• _Work request_
Return each line in the records below that includes "MKRSDEELEKRIEKFQERLKEIFEEYIKEHGVDEETEAYARELLNRYANMLENAEPEDLTEYSLENFLDWFKRGLDYIIKNGYVDIDPLFLF".

• _Given data_
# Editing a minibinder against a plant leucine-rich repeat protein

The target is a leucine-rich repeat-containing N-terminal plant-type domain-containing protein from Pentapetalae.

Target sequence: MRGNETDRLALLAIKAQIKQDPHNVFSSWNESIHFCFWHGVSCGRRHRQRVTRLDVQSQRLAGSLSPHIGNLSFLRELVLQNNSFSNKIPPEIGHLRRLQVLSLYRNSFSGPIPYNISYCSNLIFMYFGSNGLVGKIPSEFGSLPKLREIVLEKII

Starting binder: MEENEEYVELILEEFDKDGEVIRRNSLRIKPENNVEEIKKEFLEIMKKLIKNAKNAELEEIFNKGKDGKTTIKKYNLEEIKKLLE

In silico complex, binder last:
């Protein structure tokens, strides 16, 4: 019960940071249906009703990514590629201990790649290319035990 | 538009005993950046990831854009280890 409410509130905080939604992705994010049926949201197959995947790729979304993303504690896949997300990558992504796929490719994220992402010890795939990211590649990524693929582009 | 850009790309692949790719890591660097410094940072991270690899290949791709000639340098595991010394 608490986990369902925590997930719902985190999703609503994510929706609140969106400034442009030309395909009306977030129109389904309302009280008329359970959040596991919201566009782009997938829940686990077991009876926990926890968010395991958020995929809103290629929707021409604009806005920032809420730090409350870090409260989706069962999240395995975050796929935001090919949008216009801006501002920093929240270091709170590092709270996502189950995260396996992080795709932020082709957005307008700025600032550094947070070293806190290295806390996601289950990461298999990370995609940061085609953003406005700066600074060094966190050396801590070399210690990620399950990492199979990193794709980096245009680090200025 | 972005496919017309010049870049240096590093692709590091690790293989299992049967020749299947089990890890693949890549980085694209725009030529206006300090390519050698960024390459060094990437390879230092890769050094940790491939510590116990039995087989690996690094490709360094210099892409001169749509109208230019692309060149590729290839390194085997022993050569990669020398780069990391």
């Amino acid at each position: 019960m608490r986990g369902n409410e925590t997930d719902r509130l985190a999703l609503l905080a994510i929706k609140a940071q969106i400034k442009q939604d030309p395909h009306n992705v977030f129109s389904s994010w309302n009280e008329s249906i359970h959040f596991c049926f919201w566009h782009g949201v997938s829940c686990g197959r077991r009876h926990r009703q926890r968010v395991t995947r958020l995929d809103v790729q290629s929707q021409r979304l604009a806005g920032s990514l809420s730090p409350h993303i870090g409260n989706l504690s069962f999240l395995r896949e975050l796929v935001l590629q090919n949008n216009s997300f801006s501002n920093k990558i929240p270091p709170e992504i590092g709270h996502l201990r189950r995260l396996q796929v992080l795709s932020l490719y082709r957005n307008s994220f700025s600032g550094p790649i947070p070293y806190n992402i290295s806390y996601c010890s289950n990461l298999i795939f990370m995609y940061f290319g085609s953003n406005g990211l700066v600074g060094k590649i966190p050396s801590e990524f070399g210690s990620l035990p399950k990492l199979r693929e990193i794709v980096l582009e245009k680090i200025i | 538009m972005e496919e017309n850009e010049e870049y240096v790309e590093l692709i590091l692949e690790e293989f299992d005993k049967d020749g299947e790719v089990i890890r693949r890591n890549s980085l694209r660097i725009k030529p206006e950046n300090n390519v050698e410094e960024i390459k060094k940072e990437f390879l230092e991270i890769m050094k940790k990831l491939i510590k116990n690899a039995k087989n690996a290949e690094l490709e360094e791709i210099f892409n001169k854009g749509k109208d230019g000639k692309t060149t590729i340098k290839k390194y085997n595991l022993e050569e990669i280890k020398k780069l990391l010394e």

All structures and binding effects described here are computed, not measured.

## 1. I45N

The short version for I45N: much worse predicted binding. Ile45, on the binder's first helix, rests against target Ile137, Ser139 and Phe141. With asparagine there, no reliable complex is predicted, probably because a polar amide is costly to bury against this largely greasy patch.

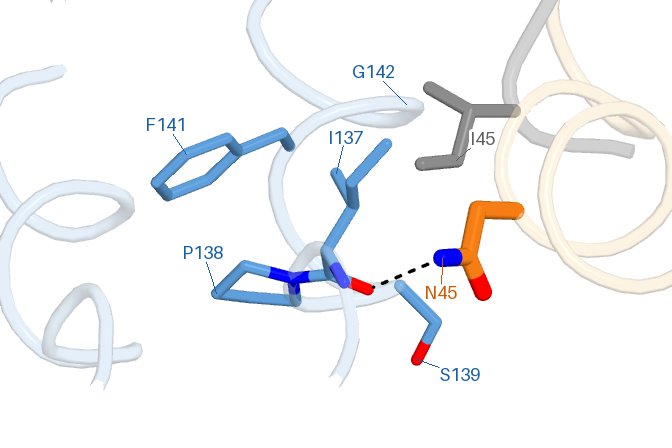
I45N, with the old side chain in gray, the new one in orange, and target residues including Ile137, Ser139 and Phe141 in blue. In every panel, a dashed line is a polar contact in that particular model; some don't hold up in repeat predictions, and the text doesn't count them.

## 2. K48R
--
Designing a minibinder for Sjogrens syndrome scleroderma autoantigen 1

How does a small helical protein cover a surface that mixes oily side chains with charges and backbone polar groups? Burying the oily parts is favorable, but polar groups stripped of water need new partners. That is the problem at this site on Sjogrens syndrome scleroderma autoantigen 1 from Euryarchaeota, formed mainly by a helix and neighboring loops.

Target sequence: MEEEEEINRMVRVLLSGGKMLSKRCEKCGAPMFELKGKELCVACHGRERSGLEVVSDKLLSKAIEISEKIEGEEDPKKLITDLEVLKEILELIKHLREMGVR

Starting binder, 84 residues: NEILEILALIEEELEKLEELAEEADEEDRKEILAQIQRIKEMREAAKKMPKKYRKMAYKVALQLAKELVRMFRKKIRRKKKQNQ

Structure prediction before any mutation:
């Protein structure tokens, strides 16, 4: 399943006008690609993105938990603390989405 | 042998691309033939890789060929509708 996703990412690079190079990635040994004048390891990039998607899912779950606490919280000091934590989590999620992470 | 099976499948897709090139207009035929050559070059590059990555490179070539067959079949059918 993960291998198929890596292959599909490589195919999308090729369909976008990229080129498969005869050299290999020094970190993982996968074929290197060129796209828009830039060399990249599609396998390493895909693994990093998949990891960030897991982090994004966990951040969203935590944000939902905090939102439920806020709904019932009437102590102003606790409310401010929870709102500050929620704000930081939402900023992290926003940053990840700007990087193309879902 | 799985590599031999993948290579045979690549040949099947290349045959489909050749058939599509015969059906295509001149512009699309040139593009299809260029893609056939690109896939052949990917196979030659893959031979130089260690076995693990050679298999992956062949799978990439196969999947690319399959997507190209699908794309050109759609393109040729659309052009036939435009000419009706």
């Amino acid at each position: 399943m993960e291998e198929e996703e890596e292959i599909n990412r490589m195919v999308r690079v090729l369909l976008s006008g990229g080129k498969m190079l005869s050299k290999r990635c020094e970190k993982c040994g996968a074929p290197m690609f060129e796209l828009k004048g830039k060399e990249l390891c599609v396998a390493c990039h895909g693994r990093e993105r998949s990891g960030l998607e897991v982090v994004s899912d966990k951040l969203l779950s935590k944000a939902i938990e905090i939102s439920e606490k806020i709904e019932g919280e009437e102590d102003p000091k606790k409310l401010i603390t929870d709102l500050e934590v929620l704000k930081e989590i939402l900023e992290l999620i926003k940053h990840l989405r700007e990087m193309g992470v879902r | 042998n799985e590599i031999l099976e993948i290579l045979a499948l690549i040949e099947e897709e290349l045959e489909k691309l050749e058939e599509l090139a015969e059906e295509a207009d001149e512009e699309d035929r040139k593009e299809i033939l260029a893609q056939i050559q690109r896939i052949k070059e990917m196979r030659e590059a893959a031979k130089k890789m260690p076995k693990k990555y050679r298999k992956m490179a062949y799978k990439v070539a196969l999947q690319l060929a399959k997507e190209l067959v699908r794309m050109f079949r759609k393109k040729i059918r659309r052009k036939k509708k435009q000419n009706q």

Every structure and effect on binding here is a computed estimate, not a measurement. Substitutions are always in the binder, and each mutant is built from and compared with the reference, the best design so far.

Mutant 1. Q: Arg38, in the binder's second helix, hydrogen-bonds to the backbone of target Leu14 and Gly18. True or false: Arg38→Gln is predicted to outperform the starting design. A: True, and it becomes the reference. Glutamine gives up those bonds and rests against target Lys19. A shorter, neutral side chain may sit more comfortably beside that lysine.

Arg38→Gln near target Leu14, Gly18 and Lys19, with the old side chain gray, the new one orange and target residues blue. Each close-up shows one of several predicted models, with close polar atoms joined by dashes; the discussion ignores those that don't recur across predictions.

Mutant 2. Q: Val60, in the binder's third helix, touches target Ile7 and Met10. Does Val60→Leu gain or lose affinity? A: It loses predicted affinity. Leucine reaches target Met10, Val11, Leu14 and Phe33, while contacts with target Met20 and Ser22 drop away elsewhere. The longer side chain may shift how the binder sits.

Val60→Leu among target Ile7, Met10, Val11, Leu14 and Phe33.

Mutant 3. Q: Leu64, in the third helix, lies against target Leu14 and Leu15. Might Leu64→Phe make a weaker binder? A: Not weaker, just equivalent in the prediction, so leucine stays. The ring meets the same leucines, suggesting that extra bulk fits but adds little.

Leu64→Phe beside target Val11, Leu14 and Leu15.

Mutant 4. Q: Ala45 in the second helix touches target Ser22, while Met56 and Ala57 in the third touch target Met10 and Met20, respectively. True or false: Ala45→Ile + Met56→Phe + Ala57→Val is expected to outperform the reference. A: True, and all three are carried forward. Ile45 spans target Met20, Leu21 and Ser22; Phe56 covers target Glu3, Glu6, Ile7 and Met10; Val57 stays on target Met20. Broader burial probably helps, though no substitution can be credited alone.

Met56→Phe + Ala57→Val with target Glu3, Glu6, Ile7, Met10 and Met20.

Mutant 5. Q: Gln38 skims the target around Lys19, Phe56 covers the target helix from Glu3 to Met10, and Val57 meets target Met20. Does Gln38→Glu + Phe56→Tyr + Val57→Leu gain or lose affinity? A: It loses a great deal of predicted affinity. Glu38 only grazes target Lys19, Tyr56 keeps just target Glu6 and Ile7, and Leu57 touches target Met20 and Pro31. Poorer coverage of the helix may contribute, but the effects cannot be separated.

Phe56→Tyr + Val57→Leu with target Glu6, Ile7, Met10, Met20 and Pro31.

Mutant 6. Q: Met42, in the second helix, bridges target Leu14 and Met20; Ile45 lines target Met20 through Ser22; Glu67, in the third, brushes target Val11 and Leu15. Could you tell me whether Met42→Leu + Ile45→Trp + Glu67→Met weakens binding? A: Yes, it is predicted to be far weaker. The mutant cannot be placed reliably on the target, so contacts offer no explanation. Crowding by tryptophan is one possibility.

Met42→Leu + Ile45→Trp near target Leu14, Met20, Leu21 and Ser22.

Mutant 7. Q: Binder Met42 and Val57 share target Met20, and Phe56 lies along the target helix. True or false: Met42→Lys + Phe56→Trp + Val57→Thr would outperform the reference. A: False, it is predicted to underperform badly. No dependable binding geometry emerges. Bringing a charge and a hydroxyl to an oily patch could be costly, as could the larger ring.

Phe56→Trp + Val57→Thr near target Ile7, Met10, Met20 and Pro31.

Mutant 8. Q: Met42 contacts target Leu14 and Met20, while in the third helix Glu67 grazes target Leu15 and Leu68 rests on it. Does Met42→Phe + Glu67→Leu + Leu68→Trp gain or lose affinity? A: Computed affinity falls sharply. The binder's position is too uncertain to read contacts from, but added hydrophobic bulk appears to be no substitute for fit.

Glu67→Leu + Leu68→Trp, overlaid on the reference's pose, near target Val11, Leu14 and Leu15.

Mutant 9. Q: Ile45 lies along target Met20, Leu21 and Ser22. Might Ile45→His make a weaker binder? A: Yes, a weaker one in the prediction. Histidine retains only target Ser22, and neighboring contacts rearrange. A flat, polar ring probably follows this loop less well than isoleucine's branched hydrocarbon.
---
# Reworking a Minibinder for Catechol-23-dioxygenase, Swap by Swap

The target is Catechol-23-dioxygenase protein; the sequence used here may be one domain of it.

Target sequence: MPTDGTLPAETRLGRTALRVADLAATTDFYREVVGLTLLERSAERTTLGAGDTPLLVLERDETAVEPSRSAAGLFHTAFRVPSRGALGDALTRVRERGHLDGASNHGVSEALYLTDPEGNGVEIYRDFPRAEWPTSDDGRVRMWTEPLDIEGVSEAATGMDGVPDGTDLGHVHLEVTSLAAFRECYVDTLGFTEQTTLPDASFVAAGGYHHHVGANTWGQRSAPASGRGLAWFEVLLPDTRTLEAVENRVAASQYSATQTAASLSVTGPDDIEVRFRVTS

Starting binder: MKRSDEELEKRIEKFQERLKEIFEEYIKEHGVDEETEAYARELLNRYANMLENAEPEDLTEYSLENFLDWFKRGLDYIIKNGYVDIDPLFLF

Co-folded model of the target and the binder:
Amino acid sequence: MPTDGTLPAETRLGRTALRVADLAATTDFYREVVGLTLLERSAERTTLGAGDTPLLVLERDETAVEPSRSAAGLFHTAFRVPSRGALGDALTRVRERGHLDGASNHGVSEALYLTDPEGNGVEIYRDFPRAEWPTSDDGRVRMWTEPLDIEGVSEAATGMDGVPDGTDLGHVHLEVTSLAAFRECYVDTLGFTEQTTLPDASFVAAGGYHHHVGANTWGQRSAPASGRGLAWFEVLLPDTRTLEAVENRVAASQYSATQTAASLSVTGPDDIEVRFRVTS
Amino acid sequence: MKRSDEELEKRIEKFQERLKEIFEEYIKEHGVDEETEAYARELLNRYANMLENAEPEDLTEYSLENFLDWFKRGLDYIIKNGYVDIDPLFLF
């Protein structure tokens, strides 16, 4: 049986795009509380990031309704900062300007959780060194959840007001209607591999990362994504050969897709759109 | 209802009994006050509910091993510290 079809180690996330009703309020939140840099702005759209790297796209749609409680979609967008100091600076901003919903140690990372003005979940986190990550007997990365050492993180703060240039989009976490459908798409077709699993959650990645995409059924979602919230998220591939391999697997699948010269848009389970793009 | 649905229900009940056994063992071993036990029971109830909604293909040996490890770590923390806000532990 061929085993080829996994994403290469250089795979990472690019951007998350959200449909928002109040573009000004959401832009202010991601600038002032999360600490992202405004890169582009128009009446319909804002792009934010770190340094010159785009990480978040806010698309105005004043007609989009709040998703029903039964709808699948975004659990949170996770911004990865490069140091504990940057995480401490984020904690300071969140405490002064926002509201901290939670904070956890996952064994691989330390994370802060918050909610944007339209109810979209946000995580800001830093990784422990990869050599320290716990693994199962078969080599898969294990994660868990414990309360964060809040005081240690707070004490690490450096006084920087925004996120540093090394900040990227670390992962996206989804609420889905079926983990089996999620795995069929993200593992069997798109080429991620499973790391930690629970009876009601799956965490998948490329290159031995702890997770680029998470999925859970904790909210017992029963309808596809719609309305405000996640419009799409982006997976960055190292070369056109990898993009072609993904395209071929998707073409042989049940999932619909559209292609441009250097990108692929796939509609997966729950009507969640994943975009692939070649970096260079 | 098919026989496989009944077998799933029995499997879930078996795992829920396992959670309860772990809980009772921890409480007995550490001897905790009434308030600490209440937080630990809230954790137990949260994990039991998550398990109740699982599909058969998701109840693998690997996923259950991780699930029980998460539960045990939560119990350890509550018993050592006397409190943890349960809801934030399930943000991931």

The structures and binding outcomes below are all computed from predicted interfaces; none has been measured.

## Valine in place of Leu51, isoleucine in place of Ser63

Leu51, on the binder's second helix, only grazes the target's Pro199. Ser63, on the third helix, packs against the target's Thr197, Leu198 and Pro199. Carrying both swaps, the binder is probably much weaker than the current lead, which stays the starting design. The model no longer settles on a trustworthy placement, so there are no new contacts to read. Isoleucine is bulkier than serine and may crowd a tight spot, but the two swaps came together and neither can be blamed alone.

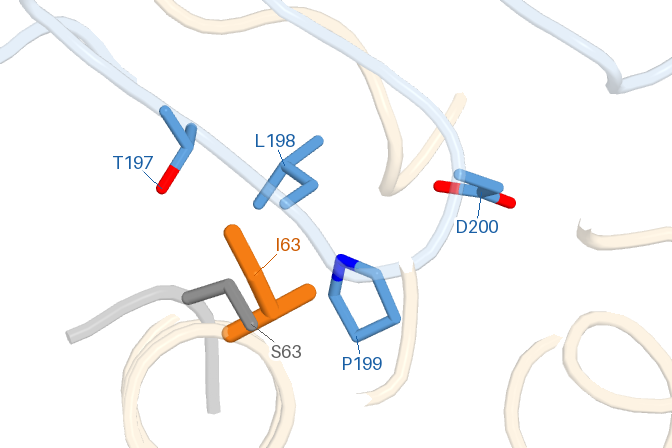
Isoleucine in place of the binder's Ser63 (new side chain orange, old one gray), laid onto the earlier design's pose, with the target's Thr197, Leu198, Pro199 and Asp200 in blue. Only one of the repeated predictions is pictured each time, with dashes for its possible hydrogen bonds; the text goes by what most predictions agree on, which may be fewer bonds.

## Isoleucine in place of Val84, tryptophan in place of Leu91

• _Answer to the exercise_
Starting binder: MKRSDEELEKRIEKFQERLKEIFEEYIKEHGVDEETEAYARELLNRYANMLENAEPEDLTEYSLENFLDWFKRGLDYIIKNGYVDIDPLFLF
Amino acid sequence: MKRSDEELEKRIEKFQERLKEIFEEYIKEHGVDEETEAYARELLNRYANMLENAEPEDLTEYSLENFLDWFKRGLDYIIKNGYVDIDPLFLF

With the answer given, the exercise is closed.